No sé de danza, pero siempre creí que ser audiencia es nada más una cosa de sentir. Esta vez sentí por ejemplo, que nadie sabía muy bien para qué estábamos ahí, viéndonos las caras a tientas. Debíamos hacer algo, tal vez, cambiarnos de silla, tal vez lanzarnos una risita de saludo, pero algo. Primer momento de decisión. La incertidumbre duró segundos, por suerte, antes de que los bailarines, moviéndose más que danzando, empiecen a mirarnos desde el radio de los varios círculos de sillas, sujetando cada uno, una vara de bambú. Tras hacer su movimiento de ola, de ramas de árbol, de samurái, el bailarín ofrece la vara a una persona del público y empieza a moverse de forma símil a la vara y a la persona. Segundo momento de decisión. Esa tensión abrió las pupilas y desafió a la gente que pensó que tendría sólo que observar.
Pero el tercer y definitivo momento salta a nuestro alcance en una segunda obra, cuando luego de varios movimientos de improvisación, nosotros, la audiencia tímida, somos quienes decidimos el final de esos sketches. El único comando requisito es alzar la mano y gritar ¡FINAL!
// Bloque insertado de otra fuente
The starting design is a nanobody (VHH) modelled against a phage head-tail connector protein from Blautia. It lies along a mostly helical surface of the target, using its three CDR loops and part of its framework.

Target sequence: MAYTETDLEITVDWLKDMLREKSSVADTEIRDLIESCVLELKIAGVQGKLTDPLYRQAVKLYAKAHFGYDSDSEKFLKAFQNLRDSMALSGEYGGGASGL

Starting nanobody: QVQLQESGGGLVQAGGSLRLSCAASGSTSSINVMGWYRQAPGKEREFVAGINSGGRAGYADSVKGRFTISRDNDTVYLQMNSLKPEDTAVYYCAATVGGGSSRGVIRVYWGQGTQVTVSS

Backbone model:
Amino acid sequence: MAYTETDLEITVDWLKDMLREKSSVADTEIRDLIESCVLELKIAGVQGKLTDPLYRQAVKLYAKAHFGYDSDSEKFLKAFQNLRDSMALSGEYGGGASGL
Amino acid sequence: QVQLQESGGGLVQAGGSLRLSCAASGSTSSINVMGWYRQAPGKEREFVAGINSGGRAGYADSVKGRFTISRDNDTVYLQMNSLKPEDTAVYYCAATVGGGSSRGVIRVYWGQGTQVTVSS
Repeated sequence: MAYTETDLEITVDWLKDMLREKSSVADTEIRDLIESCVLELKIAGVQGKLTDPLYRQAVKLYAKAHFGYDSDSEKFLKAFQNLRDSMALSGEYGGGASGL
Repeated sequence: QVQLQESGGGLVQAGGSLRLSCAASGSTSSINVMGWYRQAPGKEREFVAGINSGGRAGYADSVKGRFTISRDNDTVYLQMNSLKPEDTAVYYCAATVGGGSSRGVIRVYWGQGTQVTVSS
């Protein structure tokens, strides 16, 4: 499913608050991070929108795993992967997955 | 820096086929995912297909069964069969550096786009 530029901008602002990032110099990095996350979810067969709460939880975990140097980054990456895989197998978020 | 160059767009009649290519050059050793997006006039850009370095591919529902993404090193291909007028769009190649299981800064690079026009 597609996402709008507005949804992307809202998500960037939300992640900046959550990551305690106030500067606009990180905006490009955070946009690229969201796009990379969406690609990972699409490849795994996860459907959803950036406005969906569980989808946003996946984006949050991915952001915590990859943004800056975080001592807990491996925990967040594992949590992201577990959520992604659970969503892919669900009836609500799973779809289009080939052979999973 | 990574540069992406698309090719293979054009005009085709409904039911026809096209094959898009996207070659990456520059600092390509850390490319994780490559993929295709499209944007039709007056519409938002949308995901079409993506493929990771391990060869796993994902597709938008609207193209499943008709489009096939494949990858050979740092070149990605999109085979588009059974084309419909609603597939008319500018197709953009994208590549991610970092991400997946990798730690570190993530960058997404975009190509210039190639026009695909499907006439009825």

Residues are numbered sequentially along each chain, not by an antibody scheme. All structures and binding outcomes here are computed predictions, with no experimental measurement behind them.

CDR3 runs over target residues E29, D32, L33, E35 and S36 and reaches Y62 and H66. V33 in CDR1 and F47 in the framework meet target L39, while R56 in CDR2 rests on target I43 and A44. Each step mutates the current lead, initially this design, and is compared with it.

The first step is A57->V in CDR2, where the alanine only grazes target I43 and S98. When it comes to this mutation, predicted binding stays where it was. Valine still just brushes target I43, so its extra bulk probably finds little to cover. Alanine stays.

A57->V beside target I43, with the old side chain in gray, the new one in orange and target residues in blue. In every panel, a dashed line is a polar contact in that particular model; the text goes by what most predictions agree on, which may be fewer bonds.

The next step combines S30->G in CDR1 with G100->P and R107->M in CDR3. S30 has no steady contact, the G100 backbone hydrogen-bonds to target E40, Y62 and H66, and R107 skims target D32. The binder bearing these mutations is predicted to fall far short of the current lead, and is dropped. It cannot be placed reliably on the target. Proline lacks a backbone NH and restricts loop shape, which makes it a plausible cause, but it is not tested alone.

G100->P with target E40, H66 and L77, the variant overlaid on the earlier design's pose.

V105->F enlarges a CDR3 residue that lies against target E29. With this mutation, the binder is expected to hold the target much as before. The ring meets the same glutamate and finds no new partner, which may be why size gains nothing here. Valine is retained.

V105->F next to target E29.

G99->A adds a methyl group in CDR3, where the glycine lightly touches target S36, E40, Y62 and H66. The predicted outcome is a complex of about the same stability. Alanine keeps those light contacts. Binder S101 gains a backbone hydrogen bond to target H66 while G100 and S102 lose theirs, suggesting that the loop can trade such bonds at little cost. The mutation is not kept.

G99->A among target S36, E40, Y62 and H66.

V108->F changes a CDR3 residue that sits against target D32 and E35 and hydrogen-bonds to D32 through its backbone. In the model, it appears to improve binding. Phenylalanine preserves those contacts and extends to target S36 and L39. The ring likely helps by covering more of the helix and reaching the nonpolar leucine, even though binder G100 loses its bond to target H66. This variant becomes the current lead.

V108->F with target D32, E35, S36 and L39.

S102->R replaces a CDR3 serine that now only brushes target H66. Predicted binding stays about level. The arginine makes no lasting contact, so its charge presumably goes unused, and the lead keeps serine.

Las obras, conceptualizadas por Marcela Correa en el grupo Talvez, se llaman “Despertar” y “Cuerpo Intuitivo” y ponen al desnudo la solemnidad de nuestra vergüenza, que aun en la oscuridad se tachona de infinitos momentos de decisión. El salón está frío y esta vez, las sillas tiffany pasaron al perímetro con nosotros encima. Los chicos bailarines tienen un espacio más amplio, para correr, arrastrarse, mirarse y dar cabida a la expresión en todo su fuego, sin percatarse de que a nosotros nos cuesta veinte veces más levantar la mano para ser parte de su obra.
FINAL, dice un señor. Silencio y pasa el tiempo. Seguro alguien más lo dirá después. Silencio y pasa más tiempo. Minutos más tarde, FINAL, dice una mujer joven. Se debe sentir bien. FINAL para pertenecer, -pasa el tiempo- para ser personaje, -pasa más tiempo- para imponer la palabra al abismo entre ellos, los centro, y nosotros, techados en nuestra cómoda oscuridad. Ya nadie dice FINAL desde hace un buen rato y se me ocurre que podría no ser el momento o que es nuevamente esa timidez agobiante de la que todos –o solo yo- podríamos ser presa. El silencio está amortiguado por los ruidos de una consola experimental. Es momento y lo sé desde que sentí que un gesto entre los bailarines me dio esa certeza. Me muevo apenas en la silla, acomodo mi libreta, mi lápiz y mis piernas y FINAL, digo yo desde la ausencia de luz, confirmando que se puede ser parte del otro lado del abismo, al menos por dos segundos.